Stored items
▬▬▬▬▬▬▬▬▬▬

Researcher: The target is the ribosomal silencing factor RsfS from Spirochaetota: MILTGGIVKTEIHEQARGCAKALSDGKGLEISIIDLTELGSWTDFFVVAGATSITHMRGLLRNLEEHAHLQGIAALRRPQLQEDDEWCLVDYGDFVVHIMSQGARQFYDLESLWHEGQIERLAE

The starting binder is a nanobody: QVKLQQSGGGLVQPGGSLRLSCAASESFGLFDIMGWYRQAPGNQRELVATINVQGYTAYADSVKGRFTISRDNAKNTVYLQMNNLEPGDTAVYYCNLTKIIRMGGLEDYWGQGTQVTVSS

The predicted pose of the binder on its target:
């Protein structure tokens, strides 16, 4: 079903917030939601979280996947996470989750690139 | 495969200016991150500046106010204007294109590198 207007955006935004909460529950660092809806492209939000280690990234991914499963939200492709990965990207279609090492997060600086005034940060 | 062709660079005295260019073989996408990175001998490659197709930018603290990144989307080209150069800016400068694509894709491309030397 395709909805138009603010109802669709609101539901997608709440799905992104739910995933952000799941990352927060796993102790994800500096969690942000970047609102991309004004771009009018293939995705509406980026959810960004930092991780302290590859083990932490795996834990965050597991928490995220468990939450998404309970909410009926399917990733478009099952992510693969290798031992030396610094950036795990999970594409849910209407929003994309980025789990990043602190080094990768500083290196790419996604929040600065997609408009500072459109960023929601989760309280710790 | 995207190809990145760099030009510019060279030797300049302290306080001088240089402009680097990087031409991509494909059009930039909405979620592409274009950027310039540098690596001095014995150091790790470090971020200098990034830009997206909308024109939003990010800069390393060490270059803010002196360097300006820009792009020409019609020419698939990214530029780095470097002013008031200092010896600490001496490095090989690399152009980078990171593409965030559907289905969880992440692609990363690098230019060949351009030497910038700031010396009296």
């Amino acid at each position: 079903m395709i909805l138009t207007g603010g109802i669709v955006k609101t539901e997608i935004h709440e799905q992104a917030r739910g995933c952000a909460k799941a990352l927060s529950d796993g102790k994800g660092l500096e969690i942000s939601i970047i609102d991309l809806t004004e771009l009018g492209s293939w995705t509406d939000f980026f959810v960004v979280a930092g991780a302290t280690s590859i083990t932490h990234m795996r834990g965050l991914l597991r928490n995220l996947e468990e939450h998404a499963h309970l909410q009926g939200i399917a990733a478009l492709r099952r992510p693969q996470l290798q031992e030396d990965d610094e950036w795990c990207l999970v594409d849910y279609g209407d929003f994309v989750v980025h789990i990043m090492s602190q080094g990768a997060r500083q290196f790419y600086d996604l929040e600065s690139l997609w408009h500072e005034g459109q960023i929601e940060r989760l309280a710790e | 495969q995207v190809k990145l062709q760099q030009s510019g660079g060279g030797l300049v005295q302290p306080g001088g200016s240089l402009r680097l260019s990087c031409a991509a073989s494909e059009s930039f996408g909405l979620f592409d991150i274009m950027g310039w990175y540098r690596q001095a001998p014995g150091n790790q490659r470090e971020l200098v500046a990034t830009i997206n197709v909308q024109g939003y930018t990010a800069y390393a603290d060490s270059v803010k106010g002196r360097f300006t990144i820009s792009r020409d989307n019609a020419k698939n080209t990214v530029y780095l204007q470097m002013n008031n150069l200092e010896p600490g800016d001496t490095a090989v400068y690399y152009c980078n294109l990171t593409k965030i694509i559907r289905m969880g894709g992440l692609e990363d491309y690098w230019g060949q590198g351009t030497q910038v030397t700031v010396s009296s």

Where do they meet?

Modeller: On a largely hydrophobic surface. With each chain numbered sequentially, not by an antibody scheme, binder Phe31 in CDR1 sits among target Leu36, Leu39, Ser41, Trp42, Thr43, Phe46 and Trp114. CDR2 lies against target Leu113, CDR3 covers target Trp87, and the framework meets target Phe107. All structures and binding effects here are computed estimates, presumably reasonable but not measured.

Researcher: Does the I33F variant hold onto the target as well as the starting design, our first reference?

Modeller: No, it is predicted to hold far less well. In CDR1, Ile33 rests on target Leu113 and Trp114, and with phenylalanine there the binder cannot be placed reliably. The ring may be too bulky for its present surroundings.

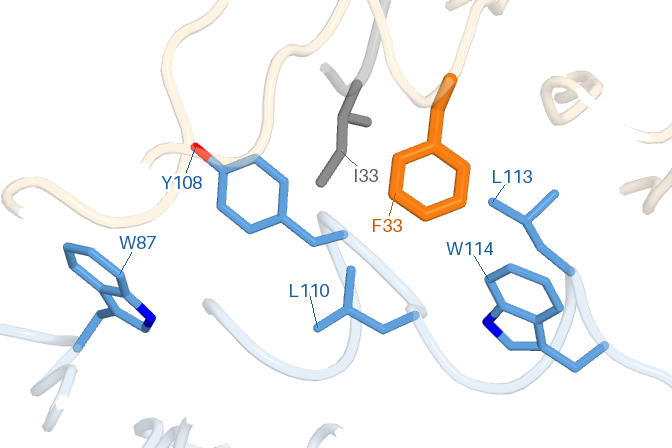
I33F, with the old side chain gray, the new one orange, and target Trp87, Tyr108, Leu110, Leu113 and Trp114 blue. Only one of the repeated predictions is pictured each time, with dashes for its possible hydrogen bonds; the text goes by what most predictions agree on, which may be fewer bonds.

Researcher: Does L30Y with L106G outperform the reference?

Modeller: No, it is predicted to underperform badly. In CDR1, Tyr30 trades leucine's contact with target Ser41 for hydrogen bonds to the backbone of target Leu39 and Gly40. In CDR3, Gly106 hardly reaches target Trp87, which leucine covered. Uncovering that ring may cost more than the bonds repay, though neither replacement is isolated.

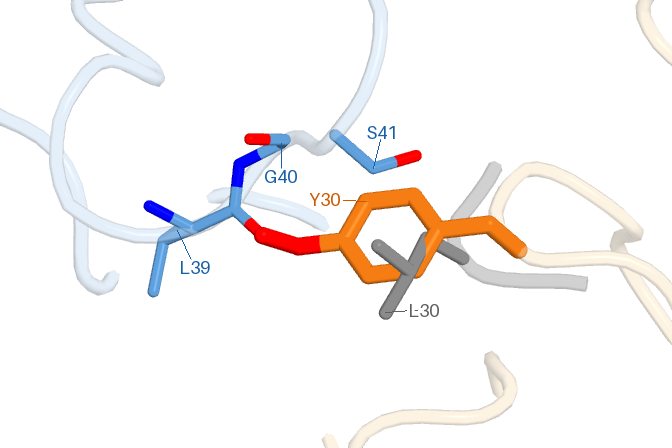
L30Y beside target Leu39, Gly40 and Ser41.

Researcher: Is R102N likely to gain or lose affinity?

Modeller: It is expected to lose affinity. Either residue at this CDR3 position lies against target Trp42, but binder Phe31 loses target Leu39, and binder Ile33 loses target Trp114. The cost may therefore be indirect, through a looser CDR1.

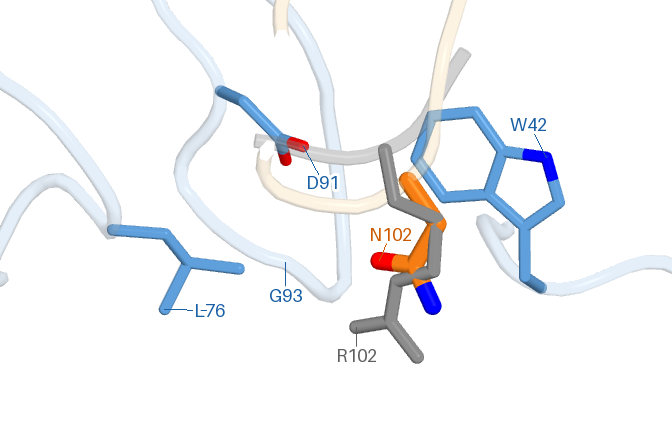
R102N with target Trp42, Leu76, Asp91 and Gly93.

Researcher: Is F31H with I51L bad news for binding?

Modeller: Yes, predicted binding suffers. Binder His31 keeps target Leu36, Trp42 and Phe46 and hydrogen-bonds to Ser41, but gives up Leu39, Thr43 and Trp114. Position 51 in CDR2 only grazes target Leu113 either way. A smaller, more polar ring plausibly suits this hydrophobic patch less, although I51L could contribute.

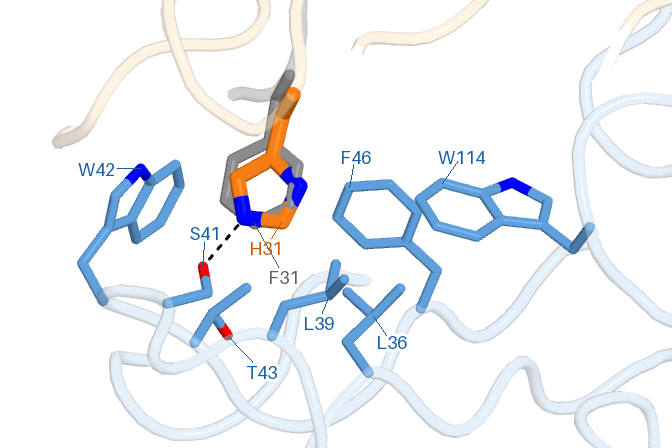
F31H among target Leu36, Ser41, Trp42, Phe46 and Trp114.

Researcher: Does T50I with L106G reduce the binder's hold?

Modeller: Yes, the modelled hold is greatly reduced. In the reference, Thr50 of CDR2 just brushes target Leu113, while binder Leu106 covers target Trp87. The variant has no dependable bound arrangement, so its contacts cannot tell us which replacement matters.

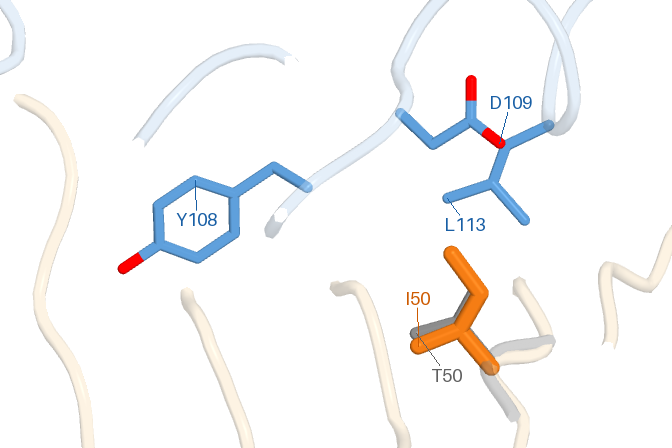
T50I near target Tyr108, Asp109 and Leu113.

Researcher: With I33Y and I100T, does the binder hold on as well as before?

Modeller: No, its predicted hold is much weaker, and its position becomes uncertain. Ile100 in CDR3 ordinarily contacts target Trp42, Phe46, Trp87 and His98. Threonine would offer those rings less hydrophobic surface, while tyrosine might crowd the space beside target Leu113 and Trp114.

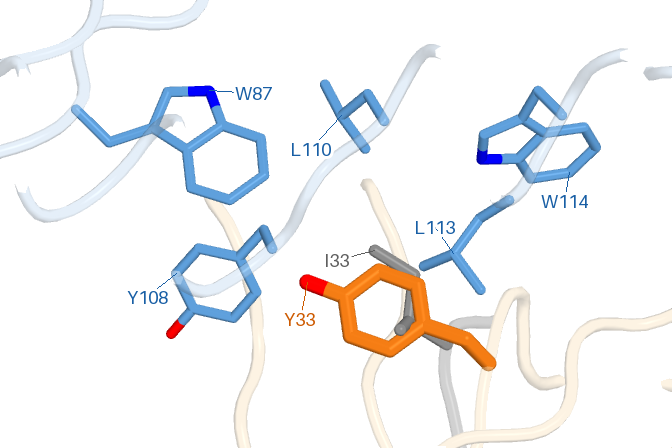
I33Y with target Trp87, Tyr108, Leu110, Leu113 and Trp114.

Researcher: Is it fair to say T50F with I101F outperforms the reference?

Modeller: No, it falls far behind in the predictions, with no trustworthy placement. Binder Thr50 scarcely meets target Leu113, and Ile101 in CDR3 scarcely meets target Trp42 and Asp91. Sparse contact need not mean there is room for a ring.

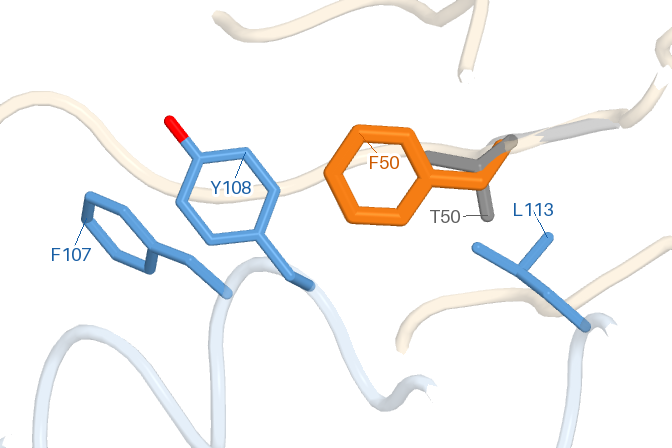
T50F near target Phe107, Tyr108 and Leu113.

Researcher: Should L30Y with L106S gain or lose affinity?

▬▬▬▬▬▬▬▬▬▬

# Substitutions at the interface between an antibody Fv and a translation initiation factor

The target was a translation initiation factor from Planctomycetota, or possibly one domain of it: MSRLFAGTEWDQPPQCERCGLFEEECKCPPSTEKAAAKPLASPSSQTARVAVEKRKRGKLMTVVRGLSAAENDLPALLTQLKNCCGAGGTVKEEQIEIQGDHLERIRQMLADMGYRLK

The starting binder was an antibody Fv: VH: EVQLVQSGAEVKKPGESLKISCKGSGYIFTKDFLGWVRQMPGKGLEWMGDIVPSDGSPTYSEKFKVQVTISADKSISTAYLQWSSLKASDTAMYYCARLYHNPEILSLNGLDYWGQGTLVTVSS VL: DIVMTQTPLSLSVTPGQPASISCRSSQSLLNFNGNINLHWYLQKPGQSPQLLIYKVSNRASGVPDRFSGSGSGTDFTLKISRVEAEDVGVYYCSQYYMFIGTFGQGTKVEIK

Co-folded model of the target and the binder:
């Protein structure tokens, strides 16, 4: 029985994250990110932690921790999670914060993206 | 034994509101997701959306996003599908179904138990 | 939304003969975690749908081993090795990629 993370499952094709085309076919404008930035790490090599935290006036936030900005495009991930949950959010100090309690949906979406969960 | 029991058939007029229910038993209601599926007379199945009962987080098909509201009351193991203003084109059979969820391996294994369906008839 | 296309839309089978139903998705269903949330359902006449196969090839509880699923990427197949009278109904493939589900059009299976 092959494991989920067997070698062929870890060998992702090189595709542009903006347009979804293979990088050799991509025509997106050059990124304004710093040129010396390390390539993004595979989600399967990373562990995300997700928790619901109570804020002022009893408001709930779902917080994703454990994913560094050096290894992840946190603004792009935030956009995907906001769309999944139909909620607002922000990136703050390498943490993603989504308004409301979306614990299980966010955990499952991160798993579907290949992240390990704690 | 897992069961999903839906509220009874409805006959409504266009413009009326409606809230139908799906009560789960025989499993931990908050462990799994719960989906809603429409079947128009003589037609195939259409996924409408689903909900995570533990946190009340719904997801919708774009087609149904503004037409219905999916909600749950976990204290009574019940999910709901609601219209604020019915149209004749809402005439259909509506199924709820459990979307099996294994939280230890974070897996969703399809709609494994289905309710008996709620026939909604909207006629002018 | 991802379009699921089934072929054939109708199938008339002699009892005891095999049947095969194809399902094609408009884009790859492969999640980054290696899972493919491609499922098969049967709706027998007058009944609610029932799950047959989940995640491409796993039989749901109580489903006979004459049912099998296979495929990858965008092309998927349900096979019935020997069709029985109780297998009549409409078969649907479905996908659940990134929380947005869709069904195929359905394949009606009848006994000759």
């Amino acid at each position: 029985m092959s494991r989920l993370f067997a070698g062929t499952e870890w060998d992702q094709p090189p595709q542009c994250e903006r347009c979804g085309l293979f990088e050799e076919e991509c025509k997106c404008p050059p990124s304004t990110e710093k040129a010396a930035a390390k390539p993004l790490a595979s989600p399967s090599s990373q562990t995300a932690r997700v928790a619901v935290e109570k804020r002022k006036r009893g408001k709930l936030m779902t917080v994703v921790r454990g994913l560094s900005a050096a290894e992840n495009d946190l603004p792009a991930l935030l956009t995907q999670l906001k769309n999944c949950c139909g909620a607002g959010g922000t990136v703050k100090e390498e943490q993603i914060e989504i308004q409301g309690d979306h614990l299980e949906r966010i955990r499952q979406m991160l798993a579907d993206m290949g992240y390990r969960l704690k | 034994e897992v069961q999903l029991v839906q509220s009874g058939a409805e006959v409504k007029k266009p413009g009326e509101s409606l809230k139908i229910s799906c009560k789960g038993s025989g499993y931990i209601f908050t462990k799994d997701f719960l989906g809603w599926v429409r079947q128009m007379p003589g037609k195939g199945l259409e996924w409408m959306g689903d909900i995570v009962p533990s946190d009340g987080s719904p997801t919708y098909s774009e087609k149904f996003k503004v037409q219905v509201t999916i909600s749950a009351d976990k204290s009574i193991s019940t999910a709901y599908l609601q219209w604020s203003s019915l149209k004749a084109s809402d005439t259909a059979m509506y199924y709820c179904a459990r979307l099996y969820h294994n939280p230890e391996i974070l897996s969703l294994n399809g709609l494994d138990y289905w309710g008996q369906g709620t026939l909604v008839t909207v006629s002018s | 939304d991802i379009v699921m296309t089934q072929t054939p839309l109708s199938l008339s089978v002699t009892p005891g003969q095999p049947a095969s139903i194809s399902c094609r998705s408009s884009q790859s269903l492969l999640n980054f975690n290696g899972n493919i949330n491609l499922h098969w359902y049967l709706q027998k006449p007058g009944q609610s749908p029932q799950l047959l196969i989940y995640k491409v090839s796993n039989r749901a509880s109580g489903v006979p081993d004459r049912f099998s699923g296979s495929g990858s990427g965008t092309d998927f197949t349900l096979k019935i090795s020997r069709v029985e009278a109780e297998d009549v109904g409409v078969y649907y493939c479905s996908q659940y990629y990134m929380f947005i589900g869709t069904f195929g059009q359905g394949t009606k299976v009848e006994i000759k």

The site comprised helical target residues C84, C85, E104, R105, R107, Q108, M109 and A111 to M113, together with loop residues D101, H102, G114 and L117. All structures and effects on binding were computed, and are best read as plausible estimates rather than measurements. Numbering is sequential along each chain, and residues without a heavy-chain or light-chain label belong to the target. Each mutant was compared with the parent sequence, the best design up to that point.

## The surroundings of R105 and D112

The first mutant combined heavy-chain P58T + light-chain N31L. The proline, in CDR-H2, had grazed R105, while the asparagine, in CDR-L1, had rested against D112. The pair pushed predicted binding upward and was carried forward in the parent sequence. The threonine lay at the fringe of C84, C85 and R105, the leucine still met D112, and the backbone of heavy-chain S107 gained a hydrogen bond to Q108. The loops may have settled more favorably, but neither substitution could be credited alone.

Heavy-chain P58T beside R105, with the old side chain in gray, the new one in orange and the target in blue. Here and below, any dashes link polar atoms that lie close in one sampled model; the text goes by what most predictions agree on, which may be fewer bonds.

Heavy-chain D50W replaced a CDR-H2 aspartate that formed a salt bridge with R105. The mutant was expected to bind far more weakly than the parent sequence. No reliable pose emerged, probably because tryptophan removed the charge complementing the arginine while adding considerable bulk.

▬▬▬▬▬▬▬▬▬▬

AIM OF THE EXERCISE: Above are records; repeat only the lines starting at the line with "T50I near target Tyr108, Asp109 and Leu113." and ending at the line with "Researcher: With I33Y", exactly as they appear, both included.

RESPONSE TO THIS TASK:
T50I near target Tyr108, Asp109 and Leu113.

Researcher: With I33Y and I100T, does the binder hold on as well as before?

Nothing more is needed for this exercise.